Anyone who has suffered temporary unemployment, or a medical catastrophe or other financial problem and has sought temporary or permanent relief from their home lender can tell you horror stories about being ignored or abused by their loan servicer like being asked for the same documents and forms dozens of times or being forced to deal with a different person every time they call.
The new rules create a private right of action when a lender fails to invite distressed homeowners into the process of being reviewed for a modification of their loan or fails to review documents and forms that are submitted by homeowners in an timely fashion. It also requires that all loan servicers establish a single point of contact for distressed homeowners and creates a right to appeal an unfavorable decision, to a separate team of underwriters when a homeowner is turned down for a loan modification or a short sale.
If the loan servicer fails to approach a loan modification of short sale in good faith, then a homeowner has a right to sue to recover actual damages, statutory penalties and their attorney’s fees.
The rules also require loan servicers, most of whom do not own the loans they service to share information with homeowners and their lawyers about who the actual owner of their loan is, information about how payments are (or are not being applied), copies of inspection reports and appraisals of a property that will give a homeowner and their lawyers much more of the information necessary.
And, if they don’t give a homeowner the information requested, once again the new rules allow that homeowner the right to sue the loan servicer to force them to do so.
This information will allow lawyers for distressed homeowners to negotiate much better solutions.
The rules also prohibit a foreclosure filing until a homeowner is more than 120 days in default and prevents “dual tracking” a practice by which lenders promise to consider a loan modification while moving forward to takes someone’s home by foreclosure at the same time.
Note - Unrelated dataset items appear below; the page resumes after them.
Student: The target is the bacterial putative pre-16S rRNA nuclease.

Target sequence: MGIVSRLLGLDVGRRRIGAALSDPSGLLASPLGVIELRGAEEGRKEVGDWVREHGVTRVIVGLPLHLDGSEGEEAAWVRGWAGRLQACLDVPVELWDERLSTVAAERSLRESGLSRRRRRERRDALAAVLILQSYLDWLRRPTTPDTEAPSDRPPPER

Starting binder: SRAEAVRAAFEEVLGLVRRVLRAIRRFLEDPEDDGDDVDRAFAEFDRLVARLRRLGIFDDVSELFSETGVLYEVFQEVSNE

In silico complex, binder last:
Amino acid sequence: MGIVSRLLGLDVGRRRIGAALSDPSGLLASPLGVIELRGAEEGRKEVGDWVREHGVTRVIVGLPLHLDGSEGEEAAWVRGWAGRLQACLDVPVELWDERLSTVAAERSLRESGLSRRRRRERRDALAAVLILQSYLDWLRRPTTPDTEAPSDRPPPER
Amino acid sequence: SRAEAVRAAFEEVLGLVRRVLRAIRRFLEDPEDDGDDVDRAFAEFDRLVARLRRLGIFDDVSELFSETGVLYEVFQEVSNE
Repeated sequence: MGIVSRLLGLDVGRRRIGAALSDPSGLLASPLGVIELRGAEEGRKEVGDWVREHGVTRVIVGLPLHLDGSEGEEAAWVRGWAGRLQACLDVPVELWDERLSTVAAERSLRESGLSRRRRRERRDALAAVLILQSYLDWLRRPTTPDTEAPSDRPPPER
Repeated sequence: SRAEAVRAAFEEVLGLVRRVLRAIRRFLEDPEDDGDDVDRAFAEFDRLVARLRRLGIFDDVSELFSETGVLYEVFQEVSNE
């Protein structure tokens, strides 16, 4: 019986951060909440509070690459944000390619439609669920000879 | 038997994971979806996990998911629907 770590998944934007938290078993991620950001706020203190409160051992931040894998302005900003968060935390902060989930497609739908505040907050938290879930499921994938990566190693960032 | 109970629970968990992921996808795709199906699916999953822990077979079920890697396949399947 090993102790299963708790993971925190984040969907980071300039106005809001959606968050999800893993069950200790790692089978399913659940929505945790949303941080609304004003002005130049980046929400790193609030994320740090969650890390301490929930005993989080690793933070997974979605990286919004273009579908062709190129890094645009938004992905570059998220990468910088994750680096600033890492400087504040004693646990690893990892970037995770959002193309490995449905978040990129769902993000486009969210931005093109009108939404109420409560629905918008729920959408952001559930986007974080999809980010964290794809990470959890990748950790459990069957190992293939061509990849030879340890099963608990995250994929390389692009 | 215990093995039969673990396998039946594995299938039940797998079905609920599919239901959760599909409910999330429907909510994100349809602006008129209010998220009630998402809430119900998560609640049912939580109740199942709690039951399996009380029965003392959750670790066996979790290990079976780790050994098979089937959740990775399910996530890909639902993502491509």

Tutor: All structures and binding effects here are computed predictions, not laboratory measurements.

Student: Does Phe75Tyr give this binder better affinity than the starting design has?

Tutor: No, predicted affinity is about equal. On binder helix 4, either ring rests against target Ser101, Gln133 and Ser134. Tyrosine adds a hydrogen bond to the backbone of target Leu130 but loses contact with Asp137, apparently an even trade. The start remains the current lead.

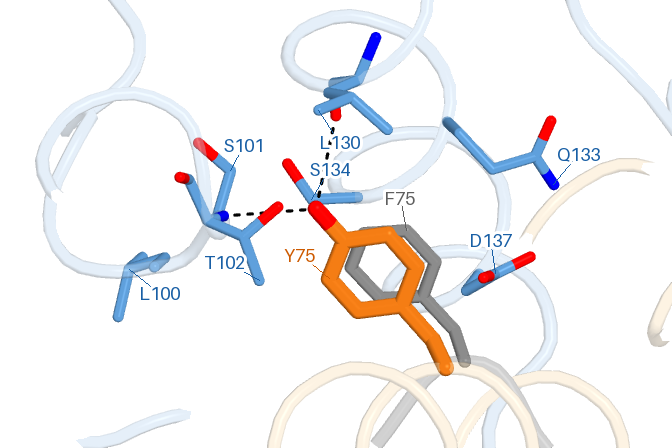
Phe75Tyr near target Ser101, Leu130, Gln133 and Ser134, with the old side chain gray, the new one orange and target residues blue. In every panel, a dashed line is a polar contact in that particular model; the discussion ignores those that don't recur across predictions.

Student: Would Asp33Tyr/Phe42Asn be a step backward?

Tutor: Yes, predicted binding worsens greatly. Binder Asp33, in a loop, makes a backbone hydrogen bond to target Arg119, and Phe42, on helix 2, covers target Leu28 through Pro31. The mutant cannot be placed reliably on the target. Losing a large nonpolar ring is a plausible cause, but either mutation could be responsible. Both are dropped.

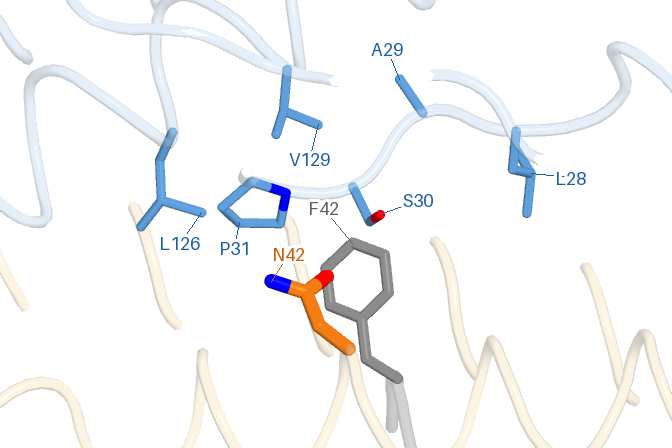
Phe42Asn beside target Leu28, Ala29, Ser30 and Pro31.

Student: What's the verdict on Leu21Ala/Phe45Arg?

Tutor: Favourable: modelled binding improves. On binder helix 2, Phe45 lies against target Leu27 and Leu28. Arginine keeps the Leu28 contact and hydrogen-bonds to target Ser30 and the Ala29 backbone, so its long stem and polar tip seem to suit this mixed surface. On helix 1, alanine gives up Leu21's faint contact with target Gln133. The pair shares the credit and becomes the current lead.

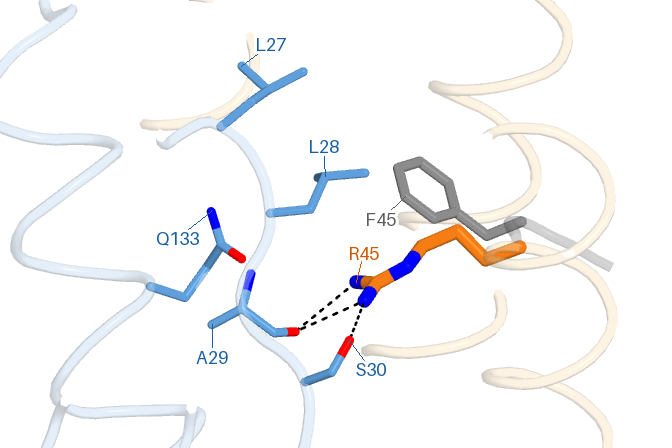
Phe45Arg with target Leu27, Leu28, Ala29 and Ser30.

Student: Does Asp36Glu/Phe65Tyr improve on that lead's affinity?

This will allow much more time before a foreclosure is filed to work out a solution.
What this means for homeowners who are in financial distress or who anticipate that they might be is that they should retain a lawyer as soon as possible in the process.
While the new regulations are extremely consumer friendly, they are also fairly complicated and require that the requests for modification or information being put forward in a highly technical and specific way to make sure that one’s right to sue and seek injunctions are protected.
Because of the new protections a homeowner facing a possible foreclosure should retain a lawyer who understands the new regulations as early as possible in the process.
Dan Solar a colleague from the Dann Law Firm and I attended a seminar this weekend that brought together some of the best minds in the country on these new regulations including Max Gardner, who is the nation’s preeminent expert in defending homeowners facing foreclosure, a lawyer from the Consumer Finance Protection Bureau, a former General Counsel for a Large Loan Servicer, and Jay Patterson who is a recognized expert in abuses in the loan servicing industry.
We have returned enthusiastic about putting these new rules to work to protect homeowners and consumers in Ohio.